Multiple autopsy studies have described deficits of DHA-containing phospholipids in brain tissue from people with Alzheimer's, which correlates with markers of the disease (reviewed in Heath and Wood, 2021). In samples from dementia with Lewy body cases, low levels of DHA-containing phospholipids were associated with lower soluble Aβ42, higher phosphorylated α-synuclein, and diminished synaptic proteins (Chong et al., 2023).
In animal studies, oral intake of DHA leads to a reduction of amyloid, tau, and neuritic pathology (Lim et al., 2005; Green et al., 2007; Calon et al., 2004). This appears to stem from beneficial effects on amyloid processing, inflammation, oxidative stress, and metabolic function (for review see Mett 2021). In APP/PS mice, omega-3 supplementation reversed some effects of a high-diet on Aβ peptide expression, insulin resistance, and inflammation (Ma et al., 2022). DHA reduced retinal amyloid pathology in 5XFAD mice, when delivered as a lysophosphatidylcholine form uniquely bioavailable to retinal cells (Sugasini et al., 2023). Nasal delivery of DHA reduced tau phosphorylation and improved cognitive function in J20 transgenic mice, or after brain injection of Aβ peptides in normal mice (Zussy et al., 2022). DHA supplementation also reversed cognitive and olfactory deficits due to ApoE4 expression in transgenic mice (González et al., 2023; Lessard-Beaudoin et al., 2021).
Findings
DHA has been tested in clinical trials by itself and as part of other food-supplement formulations.

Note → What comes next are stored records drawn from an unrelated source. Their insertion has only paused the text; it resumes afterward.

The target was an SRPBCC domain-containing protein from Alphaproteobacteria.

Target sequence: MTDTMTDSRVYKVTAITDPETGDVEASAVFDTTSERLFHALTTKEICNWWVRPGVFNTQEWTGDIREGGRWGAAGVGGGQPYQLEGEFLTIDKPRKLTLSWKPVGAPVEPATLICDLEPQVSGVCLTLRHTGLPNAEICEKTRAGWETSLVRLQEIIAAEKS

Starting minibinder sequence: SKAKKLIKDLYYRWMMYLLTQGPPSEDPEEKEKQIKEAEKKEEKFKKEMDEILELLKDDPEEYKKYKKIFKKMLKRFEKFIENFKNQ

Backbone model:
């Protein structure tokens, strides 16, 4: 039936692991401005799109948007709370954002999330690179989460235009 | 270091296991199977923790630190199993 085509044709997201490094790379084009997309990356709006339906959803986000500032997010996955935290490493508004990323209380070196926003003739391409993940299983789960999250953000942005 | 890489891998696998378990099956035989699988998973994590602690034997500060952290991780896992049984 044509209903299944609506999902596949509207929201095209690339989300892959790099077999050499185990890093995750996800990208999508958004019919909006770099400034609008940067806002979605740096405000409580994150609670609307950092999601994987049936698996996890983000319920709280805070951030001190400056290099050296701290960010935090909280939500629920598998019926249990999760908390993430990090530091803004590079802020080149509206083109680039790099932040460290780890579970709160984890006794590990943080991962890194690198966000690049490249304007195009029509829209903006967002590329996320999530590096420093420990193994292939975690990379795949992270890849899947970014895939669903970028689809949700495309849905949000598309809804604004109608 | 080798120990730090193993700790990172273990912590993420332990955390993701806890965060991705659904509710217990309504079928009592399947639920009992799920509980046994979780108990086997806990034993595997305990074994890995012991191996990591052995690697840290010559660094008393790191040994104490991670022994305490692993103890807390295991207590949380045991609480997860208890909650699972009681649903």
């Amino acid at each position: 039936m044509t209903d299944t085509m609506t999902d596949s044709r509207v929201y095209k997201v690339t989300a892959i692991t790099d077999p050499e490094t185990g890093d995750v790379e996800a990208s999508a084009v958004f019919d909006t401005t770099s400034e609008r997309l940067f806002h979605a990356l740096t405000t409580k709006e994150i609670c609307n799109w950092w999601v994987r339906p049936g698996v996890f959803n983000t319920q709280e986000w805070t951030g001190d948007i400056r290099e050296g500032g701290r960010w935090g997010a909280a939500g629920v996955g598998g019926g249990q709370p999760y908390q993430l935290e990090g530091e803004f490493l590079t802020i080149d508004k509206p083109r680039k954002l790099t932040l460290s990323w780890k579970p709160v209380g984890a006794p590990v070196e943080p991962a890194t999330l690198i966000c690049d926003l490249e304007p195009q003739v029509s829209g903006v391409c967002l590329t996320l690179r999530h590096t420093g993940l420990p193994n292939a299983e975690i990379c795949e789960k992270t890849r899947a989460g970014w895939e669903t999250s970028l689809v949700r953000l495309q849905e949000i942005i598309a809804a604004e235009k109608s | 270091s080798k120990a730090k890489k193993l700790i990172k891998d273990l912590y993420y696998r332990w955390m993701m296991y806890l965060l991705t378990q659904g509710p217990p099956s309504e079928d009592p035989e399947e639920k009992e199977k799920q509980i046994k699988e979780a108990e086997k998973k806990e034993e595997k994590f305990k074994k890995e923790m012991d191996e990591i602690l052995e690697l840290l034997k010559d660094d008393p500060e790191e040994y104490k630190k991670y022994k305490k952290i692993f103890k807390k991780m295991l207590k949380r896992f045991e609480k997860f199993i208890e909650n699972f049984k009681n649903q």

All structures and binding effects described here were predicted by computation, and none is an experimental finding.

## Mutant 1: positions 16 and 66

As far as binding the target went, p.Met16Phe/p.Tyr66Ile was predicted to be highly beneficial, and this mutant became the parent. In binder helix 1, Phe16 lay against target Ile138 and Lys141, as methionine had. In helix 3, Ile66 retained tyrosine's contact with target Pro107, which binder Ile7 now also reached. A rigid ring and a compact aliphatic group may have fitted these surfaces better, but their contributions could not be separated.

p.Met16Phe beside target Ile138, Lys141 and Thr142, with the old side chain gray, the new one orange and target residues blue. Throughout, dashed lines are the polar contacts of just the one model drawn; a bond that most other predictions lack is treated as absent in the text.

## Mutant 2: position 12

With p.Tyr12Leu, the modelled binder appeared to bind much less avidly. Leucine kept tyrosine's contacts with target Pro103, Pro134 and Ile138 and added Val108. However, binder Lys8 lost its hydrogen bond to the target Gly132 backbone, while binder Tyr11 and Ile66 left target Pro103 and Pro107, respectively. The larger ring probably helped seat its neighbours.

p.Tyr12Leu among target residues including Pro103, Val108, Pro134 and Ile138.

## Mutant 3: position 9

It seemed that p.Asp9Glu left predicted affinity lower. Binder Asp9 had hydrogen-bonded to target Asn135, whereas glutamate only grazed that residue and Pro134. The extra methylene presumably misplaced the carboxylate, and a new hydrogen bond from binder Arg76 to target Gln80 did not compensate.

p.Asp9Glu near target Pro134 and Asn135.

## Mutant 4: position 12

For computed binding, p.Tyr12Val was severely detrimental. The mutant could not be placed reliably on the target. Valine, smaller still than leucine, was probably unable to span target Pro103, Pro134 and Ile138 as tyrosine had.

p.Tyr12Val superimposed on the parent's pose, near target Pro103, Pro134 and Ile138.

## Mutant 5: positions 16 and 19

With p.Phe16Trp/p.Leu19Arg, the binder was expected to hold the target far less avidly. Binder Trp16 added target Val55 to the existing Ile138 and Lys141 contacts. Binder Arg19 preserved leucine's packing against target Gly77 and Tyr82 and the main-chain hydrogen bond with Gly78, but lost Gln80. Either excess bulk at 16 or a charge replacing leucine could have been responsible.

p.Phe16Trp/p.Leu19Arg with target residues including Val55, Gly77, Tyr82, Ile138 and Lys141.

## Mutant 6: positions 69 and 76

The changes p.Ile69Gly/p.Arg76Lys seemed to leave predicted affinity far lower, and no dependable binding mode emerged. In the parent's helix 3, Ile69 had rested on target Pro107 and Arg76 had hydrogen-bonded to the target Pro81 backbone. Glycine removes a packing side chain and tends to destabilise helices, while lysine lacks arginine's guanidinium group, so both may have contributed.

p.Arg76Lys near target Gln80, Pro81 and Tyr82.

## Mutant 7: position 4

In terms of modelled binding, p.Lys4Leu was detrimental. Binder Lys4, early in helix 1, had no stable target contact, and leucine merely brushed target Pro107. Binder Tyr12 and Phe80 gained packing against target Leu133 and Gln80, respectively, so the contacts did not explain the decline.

In 2000, Karolinska University Hospital began the OmegAD trial, which evaluated a six-month course of treatment with a DHA-containing fish oil formulation called EPAX 1050 TG in 204 people with mild to moderate AD, of whom 174 completed the study. The treatment and placebo groups did not differ on either of the main outcome measures, decline on the MMSE and ADAS-Cog, or on neuropsychiatric symptoms overall. However, analysis of a small subgroup of the 32 mildest cases did suggest less decline on the MMSE, though not ADAS-Cog; a similar slowing of decline appeared to occur in the placebo group once switched to DHA after six months (Freund-Levi et al., 2006; see news and commentary; Freund-Levi et al., 2008). Substudies suggested that DHA treatment increased CSF levels of DHA and other fatty acids and decreased levels of tau, as well as changing expression of inflammation-related genes, and release of certain cytokines and inflammatory mediators in white blood cells (Freund-Levi et al., 2014; Vedin et al., 2012; Vedin et al., 2010; Vedin et al., 2008; Wang et al., 2015). Other substudies reported no effect on CSF biomarkers of inflammation or amyloidosis, or urine biomarkers of oxidative stress (Freund-Levi et al., 2009; Freund-Levi et al., 2014). Supplementation appeared to increase plasma, but not CSF transthyretin, a cofactor for Aβ clearance (Faxen-Irving et al., 2013). The treatment caused a global DNA hypomethylation measured in blood cells, but the effect correlated more strongly with EPA blood concentrations than DHA (Karimi et al., 2017).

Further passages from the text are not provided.